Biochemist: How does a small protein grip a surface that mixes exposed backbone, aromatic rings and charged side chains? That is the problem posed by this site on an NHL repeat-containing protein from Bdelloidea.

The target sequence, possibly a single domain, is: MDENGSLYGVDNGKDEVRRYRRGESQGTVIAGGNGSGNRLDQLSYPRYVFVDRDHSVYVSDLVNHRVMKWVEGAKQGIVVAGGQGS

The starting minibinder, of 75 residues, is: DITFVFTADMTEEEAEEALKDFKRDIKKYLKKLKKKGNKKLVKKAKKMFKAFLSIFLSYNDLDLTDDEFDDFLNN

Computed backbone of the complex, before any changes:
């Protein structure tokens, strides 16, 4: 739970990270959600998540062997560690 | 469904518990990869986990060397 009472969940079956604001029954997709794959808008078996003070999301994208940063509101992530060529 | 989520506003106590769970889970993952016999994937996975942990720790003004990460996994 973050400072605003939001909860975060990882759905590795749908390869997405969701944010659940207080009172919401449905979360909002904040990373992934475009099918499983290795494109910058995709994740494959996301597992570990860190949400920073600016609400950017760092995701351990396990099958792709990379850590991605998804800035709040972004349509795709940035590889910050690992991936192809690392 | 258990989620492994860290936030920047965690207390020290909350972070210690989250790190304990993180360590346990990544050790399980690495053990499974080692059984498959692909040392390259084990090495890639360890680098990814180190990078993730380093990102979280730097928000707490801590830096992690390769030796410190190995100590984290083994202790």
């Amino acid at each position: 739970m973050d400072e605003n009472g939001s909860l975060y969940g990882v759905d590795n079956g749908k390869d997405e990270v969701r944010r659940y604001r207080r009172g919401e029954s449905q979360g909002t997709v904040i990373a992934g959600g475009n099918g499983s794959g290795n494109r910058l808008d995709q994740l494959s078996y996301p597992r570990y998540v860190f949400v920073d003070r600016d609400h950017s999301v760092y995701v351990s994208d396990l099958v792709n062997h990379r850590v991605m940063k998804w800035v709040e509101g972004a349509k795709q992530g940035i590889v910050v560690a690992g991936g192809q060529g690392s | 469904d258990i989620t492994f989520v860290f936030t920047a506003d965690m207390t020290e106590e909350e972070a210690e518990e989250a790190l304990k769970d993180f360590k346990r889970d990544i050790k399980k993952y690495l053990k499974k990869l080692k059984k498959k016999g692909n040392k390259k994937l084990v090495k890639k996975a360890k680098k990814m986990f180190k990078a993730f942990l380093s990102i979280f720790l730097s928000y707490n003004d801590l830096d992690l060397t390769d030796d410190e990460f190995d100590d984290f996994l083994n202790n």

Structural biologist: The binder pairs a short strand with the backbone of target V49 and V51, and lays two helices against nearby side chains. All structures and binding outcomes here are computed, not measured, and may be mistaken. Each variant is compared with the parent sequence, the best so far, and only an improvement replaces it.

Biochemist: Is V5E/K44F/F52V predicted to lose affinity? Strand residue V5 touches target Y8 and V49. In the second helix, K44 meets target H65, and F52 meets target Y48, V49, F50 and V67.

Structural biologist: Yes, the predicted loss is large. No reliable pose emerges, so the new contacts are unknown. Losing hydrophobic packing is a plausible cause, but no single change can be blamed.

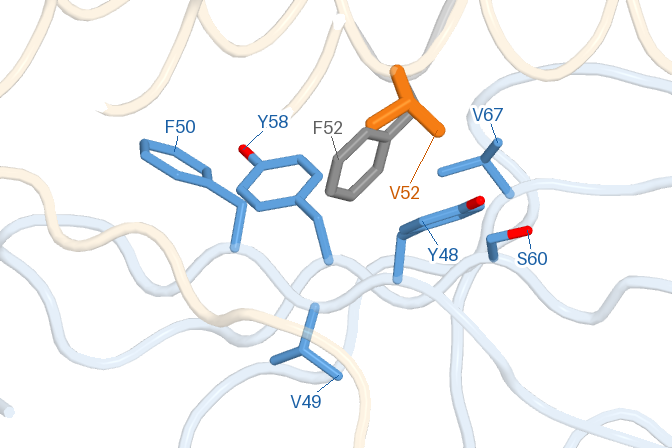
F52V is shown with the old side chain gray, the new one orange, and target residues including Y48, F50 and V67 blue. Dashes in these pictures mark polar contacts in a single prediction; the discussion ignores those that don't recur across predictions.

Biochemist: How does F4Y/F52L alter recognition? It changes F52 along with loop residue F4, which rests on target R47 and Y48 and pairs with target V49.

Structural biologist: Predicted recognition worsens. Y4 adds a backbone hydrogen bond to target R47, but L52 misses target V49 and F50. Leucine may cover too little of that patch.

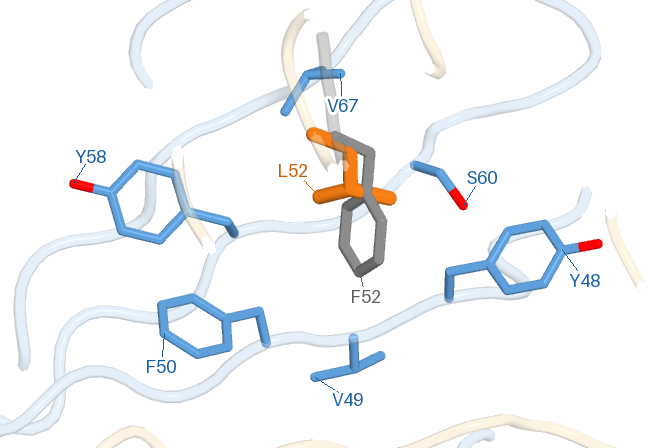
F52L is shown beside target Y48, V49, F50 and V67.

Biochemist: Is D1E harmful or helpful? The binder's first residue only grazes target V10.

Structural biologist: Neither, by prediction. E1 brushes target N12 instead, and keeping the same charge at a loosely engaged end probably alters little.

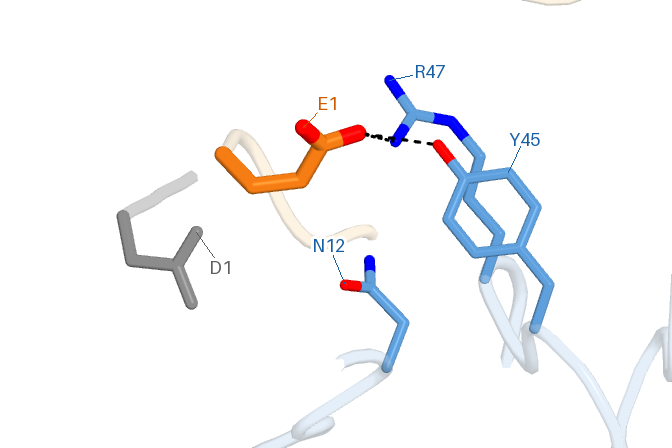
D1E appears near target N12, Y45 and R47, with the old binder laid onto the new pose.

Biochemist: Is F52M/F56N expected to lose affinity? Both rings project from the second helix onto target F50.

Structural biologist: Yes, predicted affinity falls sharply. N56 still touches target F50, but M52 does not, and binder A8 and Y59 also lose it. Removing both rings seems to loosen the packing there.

____________

▶ **About this exercise**
Copy the data above line for line, skipping every picture.

▶ **Problem solution**
Biochemist: How does a small protein grip a surface that mixes exposed backbone, aromatic rings and charged side chains? That is the problem posed by this site on an NHL repeat-containing protein from Bdelloidea.

The target sequence, possibly a single domain, is: MDENGSLYGVDNGKDEVRRYRRGESQGTVIAGGNGSGNRLDQLSYPRYVFVDRDHSVYVSDLVNHRVMKWVEGAKQGIVVAGGQGS

The starting minibinder, of 75 residues, is: DITFVFTADMTEEEAEEALKDFKRDIKKYLKKLKKKGNKKLVKKAKKMFKAFLSIFLSYNDLDLTDDEFDDFLNN

Computed backbone of the complex, before any changes:
């Protein structure tokens, strides 16, 4: 739970990270959600998540062997560690 | 469904518990990869986990060397 009472969940079956604001029954997709794959808008078996003070999301994208940063509101992530060529 | 989520506003106590769970889970993952016999994937996975942990720790003004990460996994 973050400072605003939001909860975060990882759905590795749908390869997405969701944010659940207080009172919401449905979360909002904040990373992934475009099918499983290795494109910058995709994740494959996301597992570990860190949400920073600016609400950017760092995701351990396990099958792709990379850590991605998804800035709040972004349509795709940035590889910050690992991936192809690392 | 258990989620492994860290936030920047965690207390020290909350972070210690989250790190304990993180360590346990990544050790399980690495053990499974080692059984498959692909040392390259084990090495890639360890680098990814180190990078993730380093990102979280730097928000707490801590830096992690390769030796410190190995100590984290083994202790």
């Amino acid at each position: 739970m973050d400072e605003n009472g939001s909860l975060y969940g990882v759905d590795n079956g749908k390869d997405e990270v969701r944010r659940y604001r207080r009172g919401e029954s449905q979360g909002t997709v904040i990373a992934g959600g475009n099918g499983s794959g290795n494109r910058l808008d995709q994740l494959s078996y996301p597992r570990y998540v860190f949400v920073d003070r600016d609400h950017s999301v760092y995701v351990s994208d396990l099958v792709n062997h990379r850590v991605m940063k998804w800035v709040e509101g972004a349509k795709q992530g940035i590889v910050v560690a690992g991936g192809q060529g690392s | 469904d258990i989620t492994f989520v860290f936030t920047a506003d965690m207390t020290e106590e909350e972070a210690e518990e989250a790190l304990k769970d993180f360590k346990r889970d990544i050790k399980k993952y690495l053990k499974k990869l080692k059984k498959k016999g692909n040392k390259k994937l084990v090495k890639k996975a360890k680098k990814m986990f180190k990078a993730f942990l380093s990102i979280f720790l730097s928000y707490n003004d801590l830096d992690l060397t390769d030796d410190e990460f190995d100590d984290f996994l083994n202790n």

Structural biologist: The binder pairs a short strand with the backbone of target V49 and V51, and lays two helices against nearby side chains. All structures and binding outcomes here are computed, not measured, and may be mistaken. Each variant is compared with the parent sequence, the best so far, and only an improvement replaces it.

Biochemist: Is V5E/K44F/F52V predicted to lose affinity? Strand residue V5 touches target Y8 and V49. In the second helix, K44 meets target H65, and F52 meets target Y48, V49, F50 and V67.

Structural biologist: Yes, the predicted loss is large. No reliable pose emerges, so the new contacts are unknown. Losing hydrophobic packing is a plausible cause, but no single change can be blamed.

F52V is shown with the old side chain gray, the new one orange, and target residues including Y48, F50 and V67 blue. Dashes in these pictures mark polar contacts in a single prediction; the discussion ignores those that don't recur across predictions.

Biochemist: How does F4Y/F52L alter recognition? It changes F52 along with loop residue F4, which rests on target R47 and Y48 and pairs with target V49.

Structural biologist: Predicted recognition worsens. Y4 adds a backbone hydrogen bond to target R47, but L52 misses target V49 and F50. Leucine may cover too little of that patch.

F52L is shown beside target Y48, V49, F50 and V67.

Biochemist: Is D1E harmful or helpful? The binder's first residue only grazes target V10.

Structural biologist: Neither, by prediction. E1 brushes target N12 instead, and keeping the same charge at a loosely engaged end probably alters little.

D1E appears near target N12, Y45 and R47, with the old binder laid onto the new pose.

Biochemist: Is F52M/F56N expected to lose affinity? Both rings project from the second helix onto target F50.

Structural biologist: Yes, predicted affinity falls sharply. N56 still touches target F50, but M52 does not, and binder A8 and Y59 also lose it. Removing both rings seems to loosen the packing there.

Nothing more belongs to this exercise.